The green smoothie on the other hand has pretty much become a habit by now, and will be taken off soon (just like there is no category for dogwalk, shower, make Eva’s lunch box etc. All this is stuff that I don’t forget anyway).
In choosing your own categories, it’s very important to start with the person who already lives your vision:
What is she doing daily?
Which habits does she have?
What has she integrated into her life?
For example, if her place always looks beautiful and tidy, ask her how she does it.
Maybe she has a cleaning lady?
Or she goes through the house every evening and cleans stuff up?
Some things I suggest you definitely add are:
15 - 20 minutes a day, every day.
Just sit, with a straight spine, close your eyes, and focus on your breathing or on a quiet, regular sound in the room.
I listen to the Schumann Resonance during meditation. It is repetitive, keeps my mind busy (especially when I turn the volume down pretty low so that I have to focus to hear it), and aligns me with the vibration of the earth. Which helps with staying grounded and in the present moment.
To give yourself a ‘jumpstart’ of getting in the zone, turn your closed eyes inwards and upwards until they start fluttering when you begin your mediation.
The moment you get ‘out of your head’ and let go of the repetitive thoughts we think all the time, your vibration automatically rises. You are now aligned with the larger part of you that currently isn’t incarnated. Here, all the knowledge, wisdom and experience of your soul is available to you.
Plus, your frequency rises considerably. Which means you create a different reality.
A definite win-win, so please add meditation, do it, and track it until it is a firmly ingrained good-for-you habit!

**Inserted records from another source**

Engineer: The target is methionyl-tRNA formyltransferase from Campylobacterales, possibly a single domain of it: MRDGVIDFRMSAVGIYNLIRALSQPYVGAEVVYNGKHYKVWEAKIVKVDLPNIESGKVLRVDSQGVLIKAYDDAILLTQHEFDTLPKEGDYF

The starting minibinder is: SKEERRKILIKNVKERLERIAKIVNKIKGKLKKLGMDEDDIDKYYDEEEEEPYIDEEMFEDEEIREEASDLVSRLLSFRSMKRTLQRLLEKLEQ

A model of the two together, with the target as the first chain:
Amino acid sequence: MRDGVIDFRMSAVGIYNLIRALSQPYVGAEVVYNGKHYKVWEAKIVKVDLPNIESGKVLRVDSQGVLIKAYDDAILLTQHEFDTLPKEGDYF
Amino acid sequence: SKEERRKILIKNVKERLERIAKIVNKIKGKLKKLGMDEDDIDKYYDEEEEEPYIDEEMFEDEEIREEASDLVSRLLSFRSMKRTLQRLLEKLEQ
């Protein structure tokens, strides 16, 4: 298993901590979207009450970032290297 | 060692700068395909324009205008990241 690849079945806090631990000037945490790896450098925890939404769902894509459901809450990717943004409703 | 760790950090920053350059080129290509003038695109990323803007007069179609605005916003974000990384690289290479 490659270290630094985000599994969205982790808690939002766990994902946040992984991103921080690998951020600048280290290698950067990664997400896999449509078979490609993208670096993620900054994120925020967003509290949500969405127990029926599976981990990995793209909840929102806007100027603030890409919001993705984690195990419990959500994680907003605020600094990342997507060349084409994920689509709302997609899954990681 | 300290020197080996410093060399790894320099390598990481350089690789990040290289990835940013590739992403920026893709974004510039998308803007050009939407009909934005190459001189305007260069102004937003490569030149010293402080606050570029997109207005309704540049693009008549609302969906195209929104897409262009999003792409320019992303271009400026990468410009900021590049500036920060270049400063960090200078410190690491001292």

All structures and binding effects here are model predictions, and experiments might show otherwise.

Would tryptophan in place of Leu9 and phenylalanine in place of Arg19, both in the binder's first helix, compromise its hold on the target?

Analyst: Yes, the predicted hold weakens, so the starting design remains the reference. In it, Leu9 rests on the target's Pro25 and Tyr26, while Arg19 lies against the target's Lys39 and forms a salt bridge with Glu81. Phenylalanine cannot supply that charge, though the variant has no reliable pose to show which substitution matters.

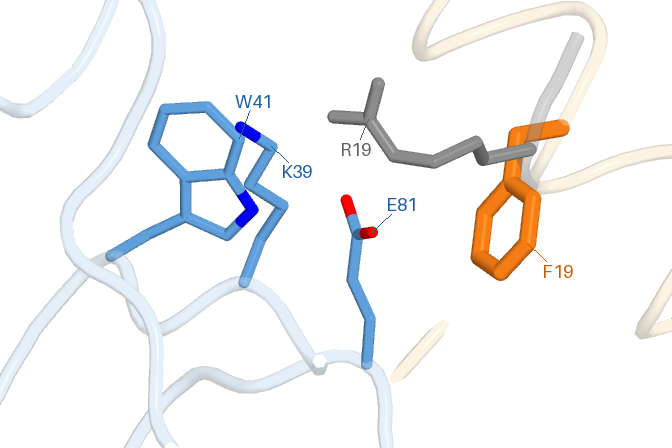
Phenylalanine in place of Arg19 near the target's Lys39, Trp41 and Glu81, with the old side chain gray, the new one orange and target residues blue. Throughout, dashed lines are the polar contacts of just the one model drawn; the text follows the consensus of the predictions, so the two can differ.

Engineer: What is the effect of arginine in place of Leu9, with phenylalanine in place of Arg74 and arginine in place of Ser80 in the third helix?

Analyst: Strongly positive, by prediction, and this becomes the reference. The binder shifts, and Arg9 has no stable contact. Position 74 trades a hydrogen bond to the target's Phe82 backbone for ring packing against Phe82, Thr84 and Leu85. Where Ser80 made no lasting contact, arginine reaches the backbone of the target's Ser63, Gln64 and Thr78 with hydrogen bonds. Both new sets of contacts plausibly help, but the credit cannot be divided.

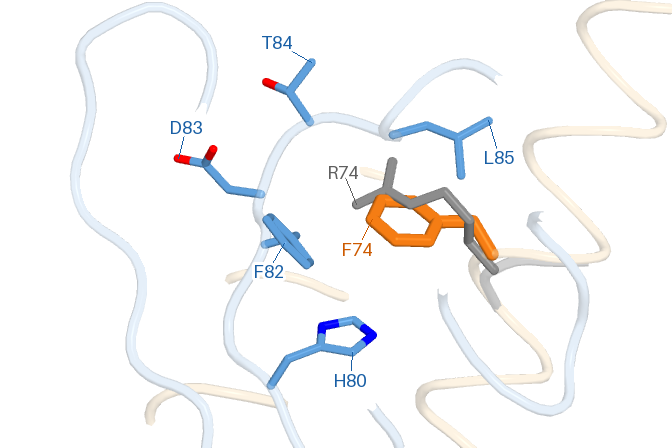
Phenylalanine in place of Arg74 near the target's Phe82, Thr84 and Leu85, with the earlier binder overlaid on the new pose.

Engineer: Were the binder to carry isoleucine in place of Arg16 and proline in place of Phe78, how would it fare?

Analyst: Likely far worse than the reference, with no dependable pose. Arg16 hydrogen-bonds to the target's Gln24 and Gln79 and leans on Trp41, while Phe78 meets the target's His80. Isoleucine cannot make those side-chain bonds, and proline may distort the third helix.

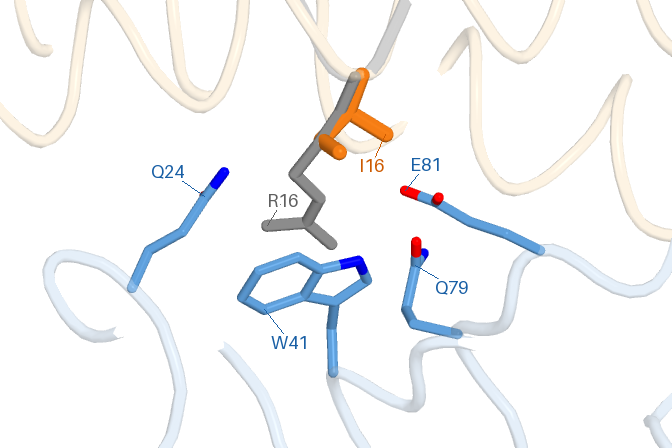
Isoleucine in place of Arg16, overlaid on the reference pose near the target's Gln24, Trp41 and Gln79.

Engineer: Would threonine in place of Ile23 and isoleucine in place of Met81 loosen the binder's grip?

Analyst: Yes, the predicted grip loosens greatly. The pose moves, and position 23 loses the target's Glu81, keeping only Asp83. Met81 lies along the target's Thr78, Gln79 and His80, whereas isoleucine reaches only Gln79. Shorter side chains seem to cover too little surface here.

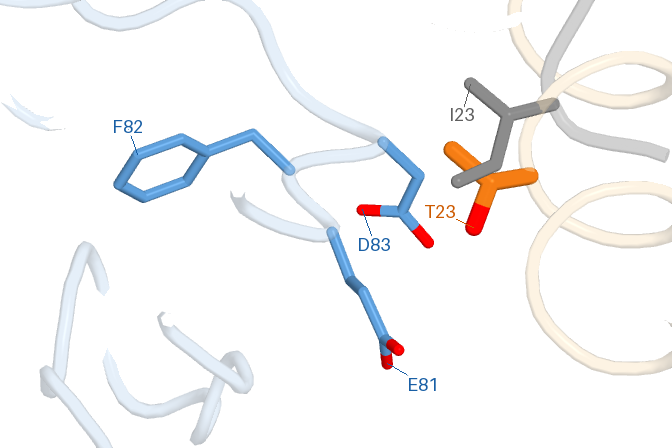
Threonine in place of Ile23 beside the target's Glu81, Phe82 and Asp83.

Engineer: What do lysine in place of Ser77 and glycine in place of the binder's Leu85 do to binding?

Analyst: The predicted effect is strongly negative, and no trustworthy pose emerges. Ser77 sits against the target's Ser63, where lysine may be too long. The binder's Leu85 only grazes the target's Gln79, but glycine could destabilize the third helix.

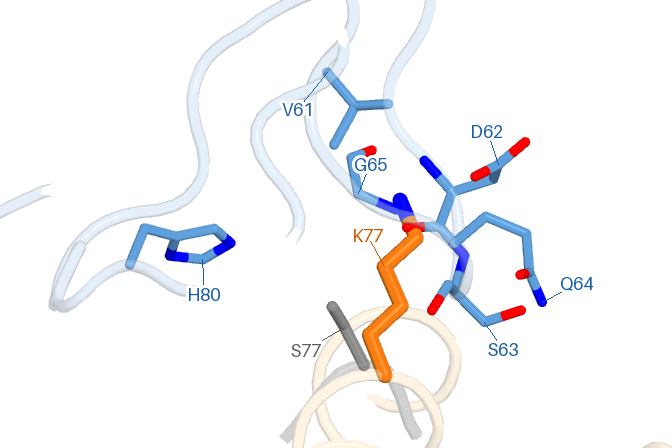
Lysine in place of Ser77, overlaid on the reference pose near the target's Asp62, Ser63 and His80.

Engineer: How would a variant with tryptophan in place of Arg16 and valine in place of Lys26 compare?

Your body is made to be moved!
You know all the reasons why exercise is good for you, so I won’t repeat them here. There are plenty of youtube videos that make it easy to follow a routine. Personally, I love the courses by Janinne Murray. You can find them on Daily Om. I am currently doing this one, plus some yoga.
Just do it! 30 to 45 minutes a day, mixing up different things (stretching, weights, cardio), plus a walk.
Mood of the day
This shows you that it’s possible to separate the way you feel from the things you do!
I would definitely track your mood of the day, as it brings things into perspective. Yes, you might feel crappy today, but you can show up anyway, and things will look better in a day or two.
You can use numbers or arrows pointing in different directions to track your mood.
For today’s action step, create your own habit tracking sheet, hang it up somewhere prominent, and fill it in daily!